CRISPR Solutions Designed to Elevate Your Research

What inspired you to get into science and research? What inspires you to get up every day?

Curiosity about how my surroundings and living things work; I love the excitement of carrying out experiments, the anticipation for results, and the fulfillment of knowing that I am contributing to the development of new medical treatments.

What drives your passion for science?

Knowing that I am working with cutting-edge technologies to develop therapies that will become available to patients in the next 5 to 10 years.

Can you provide an overview of your research?

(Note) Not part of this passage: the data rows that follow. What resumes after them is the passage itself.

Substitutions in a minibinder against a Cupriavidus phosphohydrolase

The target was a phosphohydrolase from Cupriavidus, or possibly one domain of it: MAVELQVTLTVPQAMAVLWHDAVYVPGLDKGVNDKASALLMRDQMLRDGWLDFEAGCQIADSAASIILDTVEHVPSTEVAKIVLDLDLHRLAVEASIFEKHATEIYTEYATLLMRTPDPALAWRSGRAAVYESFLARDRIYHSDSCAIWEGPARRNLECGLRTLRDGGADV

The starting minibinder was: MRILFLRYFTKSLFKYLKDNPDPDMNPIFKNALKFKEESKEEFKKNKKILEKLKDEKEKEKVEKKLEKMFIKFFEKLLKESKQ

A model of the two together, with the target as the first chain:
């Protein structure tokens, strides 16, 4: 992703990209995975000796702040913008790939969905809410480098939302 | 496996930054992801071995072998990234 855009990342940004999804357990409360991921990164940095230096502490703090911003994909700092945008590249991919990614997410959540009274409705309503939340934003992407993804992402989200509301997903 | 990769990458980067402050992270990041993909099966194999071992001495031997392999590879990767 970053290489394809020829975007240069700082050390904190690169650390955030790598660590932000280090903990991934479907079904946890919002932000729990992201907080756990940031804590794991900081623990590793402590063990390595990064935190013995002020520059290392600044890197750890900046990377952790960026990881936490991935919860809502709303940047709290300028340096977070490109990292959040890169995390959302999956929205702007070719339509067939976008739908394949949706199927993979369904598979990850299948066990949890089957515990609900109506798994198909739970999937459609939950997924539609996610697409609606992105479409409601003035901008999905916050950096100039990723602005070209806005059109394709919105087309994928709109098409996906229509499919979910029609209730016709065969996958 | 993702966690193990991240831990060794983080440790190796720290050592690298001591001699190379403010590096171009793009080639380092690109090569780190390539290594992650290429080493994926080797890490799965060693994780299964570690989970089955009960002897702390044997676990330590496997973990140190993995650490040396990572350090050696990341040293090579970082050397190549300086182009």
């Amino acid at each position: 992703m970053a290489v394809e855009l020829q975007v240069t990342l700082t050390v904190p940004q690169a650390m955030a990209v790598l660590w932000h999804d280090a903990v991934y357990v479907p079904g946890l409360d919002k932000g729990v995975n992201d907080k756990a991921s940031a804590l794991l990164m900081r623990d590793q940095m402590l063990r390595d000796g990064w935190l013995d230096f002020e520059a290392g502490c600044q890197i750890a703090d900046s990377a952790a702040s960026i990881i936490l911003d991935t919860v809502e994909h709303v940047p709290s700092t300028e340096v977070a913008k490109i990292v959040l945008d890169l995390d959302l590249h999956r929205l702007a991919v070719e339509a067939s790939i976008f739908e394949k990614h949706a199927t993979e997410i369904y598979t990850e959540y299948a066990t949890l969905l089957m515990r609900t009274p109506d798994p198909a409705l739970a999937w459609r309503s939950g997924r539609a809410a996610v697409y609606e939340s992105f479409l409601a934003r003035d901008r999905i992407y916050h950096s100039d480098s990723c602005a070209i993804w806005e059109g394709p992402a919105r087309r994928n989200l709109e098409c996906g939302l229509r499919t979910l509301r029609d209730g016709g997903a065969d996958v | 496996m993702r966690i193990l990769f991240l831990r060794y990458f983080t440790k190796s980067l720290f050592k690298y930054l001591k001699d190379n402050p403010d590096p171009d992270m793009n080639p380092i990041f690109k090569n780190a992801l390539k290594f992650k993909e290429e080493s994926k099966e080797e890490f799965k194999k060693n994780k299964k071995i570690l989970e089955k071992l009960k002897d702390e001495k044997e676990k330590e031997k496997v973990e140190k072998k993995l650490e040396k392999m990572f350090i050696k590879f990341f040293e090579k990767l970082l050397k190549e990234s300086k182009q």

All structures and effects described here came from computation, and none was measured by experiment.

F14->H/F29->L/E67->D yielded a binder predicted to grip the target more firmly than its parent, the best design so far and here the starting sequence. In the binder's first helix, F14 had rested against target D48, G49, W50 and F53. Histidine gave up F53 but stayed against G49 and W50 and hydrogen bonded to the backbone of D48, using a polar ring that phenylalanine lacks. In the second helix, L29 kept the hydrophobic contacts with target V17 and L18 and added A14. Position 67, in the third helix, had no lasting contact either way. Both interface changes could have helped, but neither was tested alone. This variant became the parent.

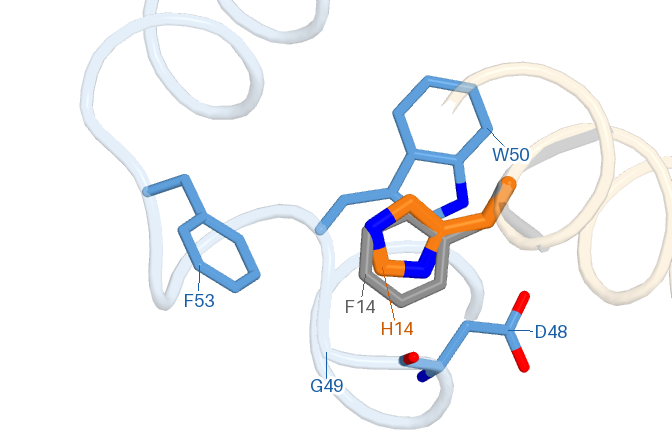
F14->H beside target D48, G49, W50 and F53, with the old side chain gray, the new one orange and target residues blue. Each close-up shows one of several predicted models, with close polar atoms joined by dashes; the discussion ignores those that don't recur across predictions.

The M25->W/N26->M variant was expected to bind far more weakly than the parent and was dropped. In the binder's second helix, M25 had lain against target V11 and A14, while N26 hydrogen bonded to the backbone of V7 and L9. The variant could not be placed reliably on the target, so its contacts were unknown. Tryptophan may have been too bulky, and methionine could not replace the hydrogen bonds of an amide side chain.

Our goal is to treat hereditary diseases by correcting the underlying mutation in bone marrow stem cells so that these cells will be curative after they are transplanted back to the affected patient. The correction of mutations can be done by means of non-infectious viral vectors or more recently with nucleases that target specific sites in DNA, also known as molecular scissors (such as CRISPR-Cas9). Our laboratory covers a wide range of research, spanning basic science all the way to clinical studies; examples of diseases we work on are blood disorders (sickle cell anemia), severe combined immunodeficiency, and Fanconi anemia (defects in DNA repair).

What are the current challenges you face?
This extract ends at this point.